Entries taken from a collection
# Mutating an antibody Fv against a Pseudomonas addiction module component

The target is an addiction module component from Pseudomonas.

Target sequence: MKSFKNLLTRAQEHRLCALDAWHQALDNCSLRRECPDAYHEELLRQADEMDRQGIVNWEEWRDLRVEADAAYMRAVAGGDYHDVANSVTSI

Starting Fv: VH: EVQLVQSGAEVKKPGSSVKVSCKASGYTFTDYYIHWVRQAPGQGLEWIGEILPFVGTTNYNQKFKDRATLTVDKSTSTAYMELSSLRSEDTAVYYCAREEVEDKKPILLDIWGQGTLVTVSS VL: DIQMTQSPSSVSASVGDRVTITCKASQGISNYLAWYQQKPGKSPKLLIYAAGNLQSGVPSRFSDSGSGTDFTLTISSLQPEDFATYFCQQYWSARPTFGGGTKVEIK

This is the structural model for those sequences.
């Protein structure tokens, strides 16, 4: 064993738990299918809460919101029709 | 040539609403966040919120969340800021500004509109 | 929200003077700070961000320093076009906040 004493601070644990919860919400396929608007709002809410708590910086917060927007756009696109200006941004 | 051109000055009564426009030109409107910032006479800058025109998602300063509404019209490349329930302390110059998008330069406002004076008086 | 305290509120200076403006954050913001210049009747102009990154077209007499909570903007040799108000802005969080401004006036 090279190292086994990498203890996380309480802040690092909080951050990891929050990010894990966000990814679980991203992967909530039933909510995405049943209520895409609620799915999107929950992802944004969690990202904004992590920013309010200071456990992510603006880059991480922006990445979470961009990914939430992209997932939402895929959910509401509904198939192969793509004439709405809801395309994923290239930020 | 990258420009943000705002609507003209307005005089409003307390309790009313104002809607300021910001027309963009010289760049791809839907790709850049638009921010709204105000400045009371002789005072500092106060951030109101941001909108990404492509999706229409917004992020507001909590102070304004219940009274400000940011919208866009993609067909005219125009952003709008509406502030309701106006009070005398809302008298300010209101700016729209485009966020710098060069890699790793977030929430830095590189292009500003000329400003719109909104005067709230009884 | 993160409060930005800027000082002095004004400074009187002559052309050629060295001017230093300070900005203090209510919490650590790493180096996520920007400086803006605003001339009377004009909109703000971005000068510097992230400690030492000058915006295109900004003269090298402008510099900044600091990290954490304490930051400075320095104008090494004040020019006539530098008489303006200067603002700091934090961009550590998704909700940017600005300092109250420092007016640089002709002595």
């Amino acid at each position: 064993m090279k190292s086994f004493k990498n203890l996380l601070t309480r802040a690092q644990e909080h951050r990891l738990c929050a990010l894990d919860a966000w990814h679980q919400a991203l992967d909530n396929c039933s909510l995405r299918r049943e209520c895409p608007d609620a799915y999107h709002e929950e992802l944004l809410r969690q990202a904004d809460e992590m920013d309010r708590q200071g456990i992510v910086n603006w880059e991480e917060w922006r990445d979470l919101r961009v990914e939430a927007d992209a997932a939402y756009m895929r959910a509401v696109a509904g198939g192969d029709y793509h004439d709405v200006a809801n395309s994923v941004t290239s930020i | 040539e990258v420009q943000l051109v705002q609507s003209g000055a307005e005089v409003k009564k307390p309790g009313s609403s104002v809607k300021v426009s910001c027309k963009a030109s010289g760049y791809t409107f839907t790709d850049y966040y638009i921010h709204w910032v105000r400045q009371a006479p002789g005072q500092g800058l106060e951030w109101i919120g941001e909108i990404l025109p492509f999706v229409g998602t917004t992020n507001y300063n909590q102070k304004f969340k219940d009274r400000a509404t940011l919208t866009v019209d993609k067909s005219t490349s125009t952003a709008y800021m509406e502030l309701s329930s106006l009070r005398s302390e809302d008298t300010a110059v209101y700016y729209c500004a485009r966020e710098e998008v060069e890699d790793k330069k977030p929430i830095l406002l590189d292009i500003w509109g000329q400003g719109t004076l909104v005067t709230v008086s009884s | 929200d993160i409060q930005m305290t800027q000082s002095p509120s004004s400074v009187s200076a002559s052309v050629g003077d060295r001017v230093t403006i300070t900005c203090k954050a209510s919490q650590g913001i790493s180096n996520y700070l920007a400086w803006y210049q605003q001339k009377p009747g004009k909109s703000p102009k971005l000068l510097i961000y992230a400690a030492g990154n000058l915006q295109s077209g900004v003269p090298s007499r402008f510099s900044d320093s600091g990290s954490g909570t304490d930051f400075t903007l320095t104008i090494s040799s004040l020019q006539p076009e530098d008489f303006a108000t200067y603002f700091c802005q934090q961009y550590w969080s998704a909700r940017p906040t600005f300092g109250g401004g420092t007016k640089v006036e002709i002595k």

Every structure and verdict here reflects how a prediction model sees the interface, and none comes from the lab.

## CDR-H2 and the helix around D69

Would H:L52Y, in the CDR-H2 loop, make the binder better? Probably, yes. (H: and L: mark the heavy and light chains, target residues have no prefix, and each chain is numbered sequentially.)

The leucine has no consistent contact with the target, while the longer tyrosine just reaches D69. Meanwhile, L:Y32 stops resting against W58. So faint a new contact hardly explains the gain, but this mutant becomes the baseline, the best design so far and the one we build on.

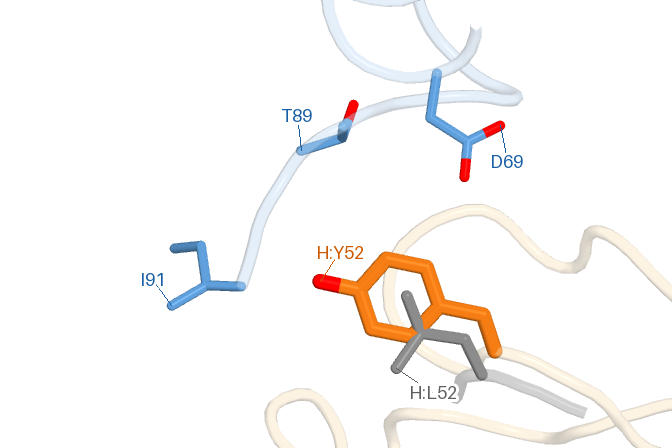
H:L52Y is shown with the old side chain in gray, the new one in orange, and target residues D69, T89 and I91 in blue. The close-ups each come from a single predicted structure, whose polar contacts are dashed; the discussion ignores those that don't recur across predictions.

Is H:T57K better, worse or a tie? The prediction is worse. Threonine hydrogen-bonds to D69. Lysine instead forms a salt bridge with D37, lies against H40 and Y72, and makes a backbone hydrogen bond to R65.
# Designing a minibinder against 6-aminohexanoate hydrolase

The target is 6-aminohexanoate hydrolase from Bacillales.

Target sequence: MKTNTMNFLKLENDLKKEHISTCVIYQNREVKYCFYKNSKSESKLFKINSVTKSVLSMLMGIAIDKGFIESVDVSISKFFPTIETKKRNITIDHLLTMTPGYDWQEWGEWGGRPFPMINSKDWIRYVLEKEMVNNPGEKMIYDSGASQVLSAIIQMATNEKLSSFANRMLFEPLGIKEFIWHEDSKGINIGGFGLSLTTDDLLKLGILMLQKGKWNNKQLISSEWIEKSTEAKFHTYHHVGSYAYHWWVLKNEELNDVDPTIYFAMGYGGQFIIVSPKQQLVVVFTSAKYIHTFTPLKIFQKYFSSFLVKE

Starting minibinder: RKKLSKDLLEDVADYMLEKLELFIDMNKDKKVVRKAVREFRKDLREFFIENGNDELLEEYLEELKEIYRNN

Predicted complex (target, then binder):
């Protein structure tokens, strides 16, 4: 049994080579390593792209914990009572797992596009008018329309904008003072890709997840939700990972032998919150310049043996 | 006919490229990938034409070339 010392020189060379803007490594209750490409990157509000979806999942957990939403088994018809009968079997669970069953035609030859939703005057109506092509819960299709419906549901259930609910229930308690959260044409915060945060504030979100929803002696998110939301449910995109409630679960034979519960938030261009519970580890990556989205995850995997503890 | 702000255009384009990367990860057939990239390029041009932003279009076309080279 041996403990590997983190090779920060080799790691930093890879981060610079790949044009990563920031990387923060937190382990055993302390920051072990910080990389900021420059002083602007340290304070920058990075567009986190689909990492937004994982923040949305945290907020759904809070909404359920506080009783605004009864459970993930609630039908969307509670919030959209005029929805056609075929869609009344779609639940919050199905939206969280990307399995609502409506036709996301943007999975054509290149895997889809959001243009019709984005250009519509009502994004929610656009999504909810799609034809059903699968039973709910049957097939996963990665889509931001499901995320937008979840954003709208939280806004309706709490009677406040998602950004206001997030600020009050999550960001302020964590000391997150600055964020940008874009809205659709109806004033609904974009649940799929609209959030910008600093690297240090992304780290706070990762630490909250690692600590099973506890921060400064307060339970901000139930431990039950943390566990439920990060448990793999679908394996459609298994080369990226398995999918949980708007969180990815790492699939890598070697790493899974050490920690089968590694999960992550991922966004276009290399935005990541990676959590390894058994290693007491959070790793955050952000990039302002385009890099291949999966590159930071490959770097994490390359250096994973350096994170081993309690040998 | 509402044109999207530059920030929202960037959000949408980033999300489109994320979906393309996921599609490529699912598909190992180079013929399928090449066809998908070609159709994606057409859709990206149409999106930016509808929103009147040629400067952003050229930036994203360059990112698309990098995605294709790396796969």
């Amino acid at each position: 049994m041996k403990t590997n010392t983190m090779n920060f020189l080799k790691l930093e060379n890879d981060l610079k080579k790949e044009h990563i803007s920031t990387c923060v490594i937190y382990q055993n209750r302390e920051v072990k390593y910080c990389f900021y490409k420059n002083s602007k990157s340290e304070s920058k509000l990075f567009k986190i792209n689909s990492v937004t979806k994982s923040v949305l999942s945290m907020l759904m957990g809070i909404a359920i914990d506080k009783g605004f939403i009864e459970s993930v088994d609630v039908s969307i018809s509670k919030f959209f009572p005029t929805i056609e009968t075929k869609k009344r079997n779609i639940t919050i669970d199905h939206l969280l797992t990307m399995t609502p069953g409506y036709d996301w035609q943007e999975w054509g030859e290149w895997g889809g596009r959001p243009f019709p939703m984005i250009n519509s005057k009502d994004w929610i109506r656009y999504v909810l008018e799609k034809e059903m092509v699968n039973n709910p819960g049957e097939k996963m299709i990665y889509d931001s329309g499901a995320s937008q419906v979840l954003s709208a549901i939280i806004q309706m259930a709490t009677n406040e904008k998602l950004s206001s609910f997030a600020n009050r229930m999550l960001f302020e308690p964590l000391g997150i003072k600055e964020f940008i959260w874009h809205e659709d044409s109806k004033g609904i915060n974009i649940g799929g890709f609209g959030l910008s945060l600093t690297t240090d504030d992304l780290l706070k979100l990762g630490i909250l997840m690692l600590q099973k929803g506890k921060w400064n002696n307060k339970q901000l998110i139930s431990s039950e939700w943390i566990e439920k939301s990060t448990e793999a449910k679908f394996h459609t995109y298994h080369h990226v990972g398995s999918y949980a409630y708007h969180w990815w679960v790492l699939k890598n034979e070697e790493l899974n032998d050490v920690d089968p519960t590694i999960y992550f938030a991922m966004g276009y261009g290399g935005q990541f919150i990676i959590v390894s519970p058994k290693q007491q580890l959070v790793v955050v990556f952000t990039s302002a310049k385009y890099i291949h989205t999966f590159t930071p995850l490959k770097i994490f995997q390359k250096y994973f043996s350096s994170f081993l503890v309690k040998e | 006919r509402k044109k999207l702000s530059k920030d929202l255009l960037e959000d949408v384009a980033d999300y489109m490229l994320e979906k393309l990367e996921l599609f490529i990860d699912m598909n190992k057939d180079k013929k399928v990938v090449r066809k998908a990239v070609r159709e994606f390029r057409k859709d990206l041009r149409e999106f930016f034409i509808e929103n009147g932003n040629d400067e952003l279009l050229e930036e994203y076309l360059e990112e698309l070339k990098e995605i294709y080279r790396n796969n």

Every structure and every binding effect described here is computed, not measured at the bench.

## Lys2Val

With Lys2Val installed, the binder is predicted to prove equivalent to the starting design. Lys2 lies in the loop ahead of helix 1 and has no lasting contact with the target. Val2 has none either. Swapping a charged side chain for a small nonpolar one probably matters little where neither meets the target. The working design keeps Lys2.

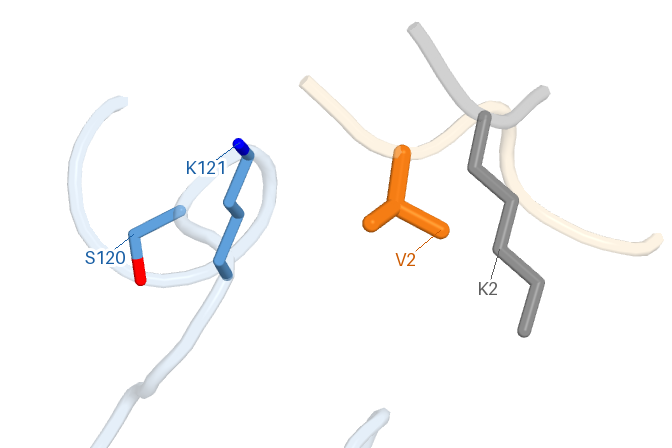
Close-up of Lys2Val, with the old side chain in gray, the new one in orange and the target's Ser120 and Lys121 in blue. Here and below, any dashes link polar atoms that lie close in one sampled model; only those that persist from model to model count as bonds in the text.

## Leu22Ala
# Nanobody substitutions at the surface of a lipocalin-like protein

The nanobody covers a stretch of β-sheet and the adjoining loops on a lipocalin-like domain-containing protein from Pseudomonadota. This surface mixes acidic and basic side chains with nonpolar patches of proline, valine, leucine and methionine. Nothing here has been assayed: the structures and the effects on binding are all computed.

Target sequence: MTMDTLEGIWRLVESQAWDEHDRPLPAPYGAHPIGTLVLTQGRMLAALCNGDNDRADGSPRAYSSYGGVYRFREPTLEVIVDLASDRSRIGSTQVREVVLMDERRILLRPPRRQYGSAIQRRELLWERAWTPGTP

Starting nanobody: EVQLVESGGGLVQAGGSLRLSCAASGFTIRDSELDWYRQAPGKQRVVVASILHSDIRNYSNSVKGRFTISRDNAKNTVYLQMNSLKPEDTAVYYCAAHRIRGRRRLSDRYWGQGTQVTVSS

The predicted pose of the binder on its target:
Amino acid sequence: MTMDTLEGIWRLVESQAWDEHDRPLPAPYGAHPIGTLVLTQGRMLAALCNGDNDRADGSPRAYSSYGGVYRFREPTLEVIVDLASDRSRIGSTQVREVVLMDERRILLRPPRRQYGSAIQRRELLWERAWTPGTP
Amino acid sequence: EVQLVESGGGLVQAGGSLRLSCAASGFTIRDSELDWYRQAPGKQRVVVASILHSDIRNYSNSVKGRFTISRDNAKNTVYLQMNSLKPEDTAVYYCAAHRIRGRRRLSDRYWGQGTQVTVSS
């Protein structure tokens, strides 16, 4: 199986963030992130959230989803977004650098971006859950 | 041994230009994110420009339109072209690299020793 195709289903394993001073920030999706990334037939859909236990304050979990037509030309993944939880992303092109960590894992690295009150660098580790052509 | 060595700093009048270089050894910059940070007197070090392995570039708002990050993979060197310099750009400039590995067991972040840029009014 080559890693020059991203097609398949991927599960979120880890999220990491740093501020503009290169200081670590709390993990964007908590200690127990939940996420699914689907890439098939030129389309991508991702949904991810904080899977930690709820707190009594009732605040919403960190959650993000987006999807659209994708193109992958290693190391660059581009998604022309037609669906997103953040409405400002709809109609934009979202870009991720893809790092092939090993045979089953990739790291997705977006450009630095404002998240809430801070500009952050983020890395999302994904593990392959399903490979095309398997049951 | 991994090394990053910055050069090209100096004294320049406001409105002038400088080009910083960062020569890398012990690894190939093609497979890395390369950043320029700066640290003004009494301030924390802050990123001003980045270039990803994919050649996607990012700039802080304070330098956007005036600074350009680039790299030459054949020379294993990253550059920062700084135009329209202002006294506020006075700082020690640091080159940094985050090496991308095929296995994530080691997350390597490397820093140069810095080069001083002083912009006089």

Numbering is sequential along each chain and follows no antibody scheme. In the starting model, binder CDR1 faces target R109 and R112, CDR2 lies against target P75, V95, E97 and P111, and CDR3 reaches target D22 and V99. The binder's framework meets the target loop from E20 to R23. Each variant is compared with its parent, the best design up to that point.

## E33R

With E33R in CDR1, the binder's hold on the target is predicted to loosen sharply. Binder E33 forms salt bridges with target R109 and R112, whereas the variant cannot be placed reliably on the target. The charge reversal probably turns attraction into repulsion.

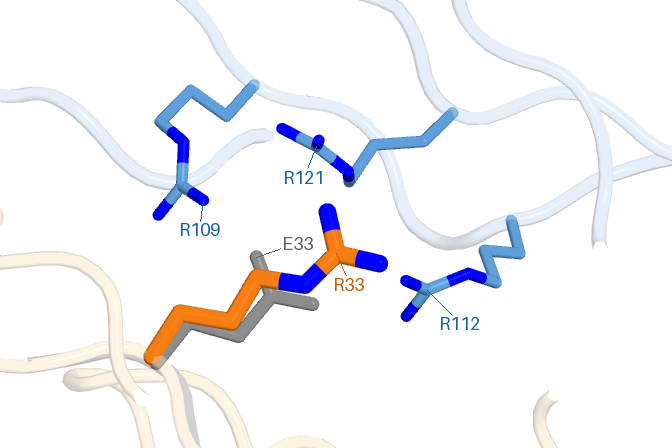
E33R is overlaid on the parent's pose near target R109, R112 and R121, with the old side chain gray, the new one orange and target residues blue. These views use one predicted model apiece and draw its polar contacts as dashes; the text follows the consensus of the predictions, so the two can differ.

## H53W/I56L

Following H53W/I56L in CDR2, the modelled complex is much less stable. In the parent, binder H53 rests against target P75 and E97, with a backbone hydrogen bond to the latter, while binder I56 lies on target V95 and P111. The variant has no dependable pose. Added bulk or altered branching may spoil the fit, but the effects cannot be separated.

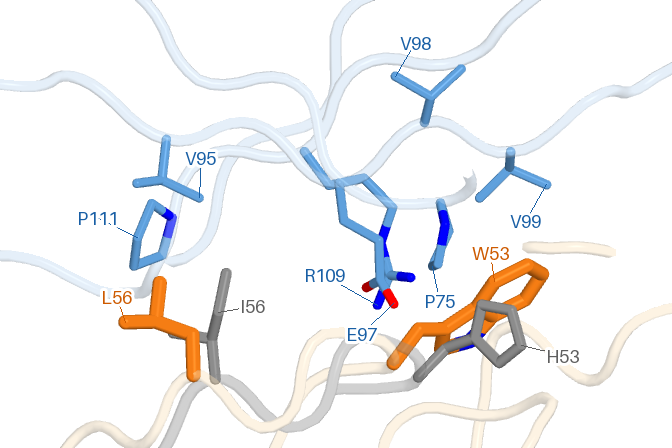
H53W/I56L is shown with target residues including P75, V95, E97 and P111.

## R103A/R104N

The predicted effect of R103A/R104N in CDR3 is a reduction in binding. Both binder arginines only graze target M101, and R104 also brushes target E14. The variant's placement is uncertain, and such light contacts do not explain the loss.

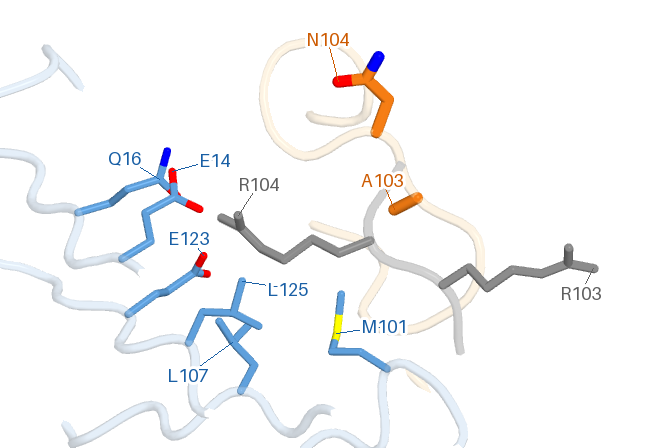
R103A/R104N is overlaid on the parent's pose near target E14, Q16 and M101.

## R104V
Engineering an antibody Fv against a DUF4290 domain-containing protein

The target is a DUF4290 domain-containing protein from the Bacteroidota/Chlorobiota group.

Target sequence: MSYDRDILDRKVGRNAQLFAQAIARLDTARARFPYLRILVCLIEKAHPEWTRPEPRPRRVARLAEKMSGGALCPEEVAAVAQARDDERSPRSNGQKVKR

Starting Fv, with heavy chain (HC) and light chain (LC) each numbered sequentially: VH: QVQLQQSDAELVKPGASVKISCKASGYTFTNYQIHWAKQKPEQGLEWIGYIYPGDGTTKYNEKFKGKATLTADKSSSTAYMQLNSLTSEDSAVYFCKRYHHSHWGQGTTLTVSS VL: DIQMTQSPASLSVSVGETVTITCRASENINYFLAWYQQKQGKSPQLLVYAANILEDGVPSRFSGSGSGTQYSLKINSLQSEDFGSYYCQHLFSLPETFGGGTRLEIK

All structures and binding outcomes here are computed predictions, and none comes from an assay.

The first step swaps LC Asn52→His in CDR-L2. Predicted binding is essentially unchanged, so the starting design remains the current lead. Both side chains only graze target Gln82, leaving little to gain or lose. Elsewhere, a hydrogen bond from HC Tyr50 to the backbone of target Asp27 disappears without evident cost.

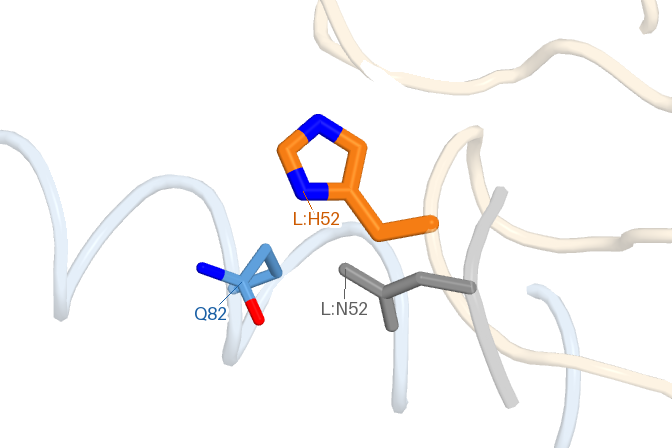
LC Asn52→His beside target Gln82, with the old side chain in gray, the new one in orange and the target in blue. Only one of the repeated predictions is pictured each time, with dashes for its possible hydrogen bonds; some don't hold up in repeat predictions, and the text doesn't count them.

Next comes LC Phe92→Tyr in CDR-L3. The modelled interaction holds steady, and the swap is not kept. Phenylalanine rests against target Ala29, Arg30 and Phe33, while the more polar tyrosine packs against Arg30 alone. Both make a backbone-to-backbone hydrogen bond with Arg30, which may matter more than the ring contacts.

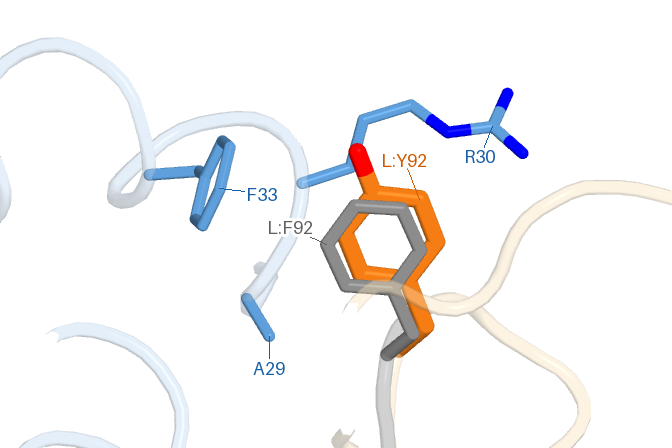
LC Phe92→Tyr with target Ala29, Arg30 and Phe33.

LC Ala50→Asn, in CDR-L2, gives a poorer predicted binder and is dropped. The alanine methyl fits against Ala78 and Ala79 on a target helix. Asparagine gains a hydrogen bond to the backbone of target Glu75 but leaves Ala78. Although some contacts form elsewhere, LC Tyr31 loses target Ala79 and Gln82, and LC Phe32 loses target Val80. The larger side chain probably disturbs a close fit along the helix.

#### What you have to do
Reproduce word for word the lines of the records above, beginning at the first and ending with the line where "This is the" appears, and nothing past it.

#### Result of this task
# Mutating an antibody Fv against a Pseudomonas addiction module component

The target is an addiction module component from Pseudomonas.

Target sequence: MKSFKNLLTRAQEHRLCALDAWHQALDNCSLRRECPDAYHEELLRQADEMDRQGIVNWEEWRDLRVEADAAYMRAVAGGDYHDVANSVTSI

Starting Fv: VH: EVQLVQSGAEVKKPGSSVKVSCKASGYTFTDYYIHWVRQAPGQGLEWIGEILPFVGTTNYNQKFKDRATLTVDKSTSTAYMELSSLRSEDTAVYYCAREEVEDKKPILLDIWGQGTLVTVSS VL: DIQMTQSPSSVSASVGDRVTITCKASQGISNYLAWYQQKPGKSPKLLIYAAGNLQSGVPSRFSDSGSGTDFTLTISSLQPEDFATYFCQQYWSARPTFGGGTKVEIK

This is the structural model for those sequences.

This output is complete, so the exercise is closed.